Daniil exhaled - a long, slow breath, as if something chronically held had finally been released. After a moment, with great reluctance, he lifted his head. His hair was entirely beyond salvation. His eyes, in the lamplight, were dark and heavy-lidded and stripped of everything he generally worked hardest to maintain - leaving only what he had never, in any public room, allowed anyone to see.
He studied your face with the quiet attention he reserved for things of real importance.
"You did that deliberately," he said at last. "The Major's hands. You manufactured the entire provocation."
"I have no idea what you're talking about," you said serenely.

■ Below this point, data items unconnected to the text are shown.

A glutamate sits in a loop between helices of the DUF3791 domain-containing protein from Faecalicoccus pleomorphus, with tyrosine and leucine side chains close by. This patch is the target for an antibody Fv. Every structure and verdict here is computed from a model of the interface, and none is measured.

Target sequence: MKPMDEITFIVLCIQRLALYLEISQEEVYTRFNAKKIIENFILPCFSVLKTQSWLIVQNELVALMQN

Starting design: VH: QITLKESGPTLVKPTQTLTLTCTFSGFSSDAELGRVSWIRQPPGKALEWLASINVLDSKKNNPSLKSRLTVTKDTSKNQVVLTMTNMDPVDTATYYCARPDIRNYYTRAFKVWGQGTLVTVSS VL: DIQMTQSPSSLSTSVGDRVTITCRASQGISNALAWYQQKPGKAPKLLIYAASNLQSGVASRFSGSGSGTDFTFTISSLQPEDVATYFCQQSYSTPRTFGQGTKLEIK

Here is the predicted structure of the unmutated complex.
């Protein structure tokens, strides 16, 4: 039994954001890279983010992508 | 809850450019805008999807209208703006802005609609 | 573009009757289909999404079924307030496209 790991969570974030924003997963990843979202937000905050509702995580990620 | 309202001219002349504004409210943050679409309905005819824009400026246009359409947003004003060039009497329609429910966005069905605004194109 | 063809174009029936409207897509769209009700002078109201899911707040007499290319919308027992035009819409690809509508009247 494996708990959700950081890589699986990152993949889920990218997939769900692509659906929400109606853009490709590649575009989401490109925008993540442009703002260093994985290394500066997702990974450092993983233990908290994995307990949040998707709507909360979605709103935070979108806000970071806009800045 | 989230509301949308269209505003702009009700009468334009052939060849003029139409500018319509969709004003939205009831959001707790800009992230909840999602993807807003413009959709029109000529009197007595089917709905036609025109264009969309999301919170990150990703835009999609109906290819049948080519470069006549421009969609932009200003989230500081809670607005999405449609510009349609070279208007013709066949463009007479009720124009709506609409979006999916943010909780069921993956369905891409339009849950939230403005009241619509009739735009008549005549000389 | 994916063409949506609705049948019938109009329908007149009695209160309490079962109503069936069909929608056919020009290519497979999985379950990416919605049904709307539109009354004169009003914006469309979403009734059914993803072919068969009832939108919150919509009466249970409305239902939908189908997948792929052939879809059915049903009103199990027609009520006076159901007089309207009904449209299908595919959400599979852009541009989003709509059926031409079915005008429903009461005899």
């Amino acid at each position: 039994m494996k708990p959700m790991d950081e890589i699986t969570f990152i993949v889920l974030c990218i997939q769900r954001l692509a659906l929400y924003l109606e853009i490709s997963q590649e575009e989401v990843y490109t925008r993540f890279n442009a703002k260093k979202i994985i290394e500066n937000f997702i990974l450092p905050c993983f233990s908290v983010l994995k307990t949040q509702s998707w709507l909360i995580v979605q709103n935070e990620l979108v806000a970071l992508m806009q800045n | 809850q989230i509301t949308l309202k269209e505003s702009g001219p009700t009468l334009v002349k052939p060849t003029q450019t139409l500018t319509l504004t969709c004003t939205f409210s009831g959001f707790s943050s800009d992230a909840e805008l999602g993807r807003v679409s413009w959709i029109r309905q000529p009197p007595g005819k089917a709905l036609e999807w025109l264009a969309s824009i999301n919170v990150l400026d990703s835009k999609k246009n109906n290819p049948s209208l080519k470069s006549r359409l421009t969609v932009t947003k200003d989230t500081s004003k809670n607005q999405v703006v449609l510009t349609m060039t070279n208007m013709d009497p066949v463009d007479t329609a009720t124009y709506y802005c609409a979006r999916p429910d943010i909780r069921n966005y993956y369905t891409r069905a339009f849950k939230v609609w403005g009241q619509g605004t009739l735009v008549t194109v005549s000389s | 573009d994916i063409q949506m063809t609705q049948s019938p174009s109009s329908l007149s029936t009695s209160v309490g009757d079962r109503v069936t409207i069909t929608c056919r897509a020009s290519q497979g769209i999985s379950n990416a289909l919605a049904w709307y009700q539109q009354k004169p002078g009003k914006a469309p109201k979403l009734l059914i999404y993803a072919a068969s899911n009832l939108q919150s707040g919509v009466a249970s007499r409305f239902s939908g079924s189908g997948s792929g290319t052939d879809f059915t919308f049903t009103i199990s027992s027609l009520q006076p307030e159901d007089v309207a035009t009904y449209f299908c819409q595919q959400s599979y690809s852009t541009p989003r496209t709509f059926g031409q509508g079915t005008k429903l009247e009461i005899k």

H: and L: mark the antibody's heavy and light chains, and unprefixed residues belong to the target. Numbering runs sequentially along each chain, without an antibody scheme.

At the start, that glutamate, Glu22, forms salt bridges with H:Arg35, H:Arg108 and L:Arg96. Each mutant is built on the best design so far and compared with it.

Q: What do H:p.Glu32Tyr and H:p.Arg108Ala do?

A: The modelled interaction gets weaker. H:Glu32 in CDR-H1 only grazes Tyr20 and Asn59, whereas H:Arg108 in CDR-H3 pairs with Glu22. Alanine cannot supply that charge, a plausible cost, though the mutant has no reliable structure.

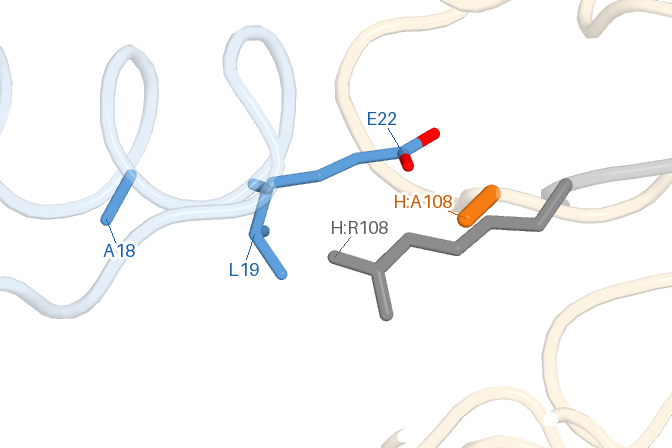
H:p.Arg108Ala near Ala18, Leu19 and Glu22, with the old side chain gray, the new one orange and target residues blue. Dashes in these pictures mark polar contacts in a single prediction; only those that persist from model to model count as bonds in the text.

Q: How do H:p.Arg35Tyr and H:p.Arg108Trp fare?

Daniil looked at you for a moment, letting the silence stretch, but not uncomfortably so. Then the corner of his mouth curved - not the cutting academic smile, not the mocking elevation, but the unguarded one that lived only here, in rooms with the curtains drawn. The one only you were privy to see.
"Diabolical," he said softly. He settled beside you, drawing the coverlet up with care, tucking it against your shoulder with the same meticulous attention he brought to everything. To the things he most cherished. His arm came around you. "Remain still. Your core temperature has dropped two degrees, and I refuse to lose you to pneumonia after all that effort."
"All that effort," you repeated.
"Considerable effort," Daniil said firmly, pulling you closer. "Years of study. A medical degree. Applied research." A pause, in which the lamplight guttered gently. "You are welcome."
You tucked your face into his chest and felt, beneath your cheek, the strong, slightly too-fast beat of a heart that would never, on any public occasion, admit to its own warmth.
Outside, the Capital settled into the deep hours. Inside, Daniil Dankovsky held you with the careful grip of a man who has found the one variable that makes all the other equations worth solving, and had absolutely no intention of letting go.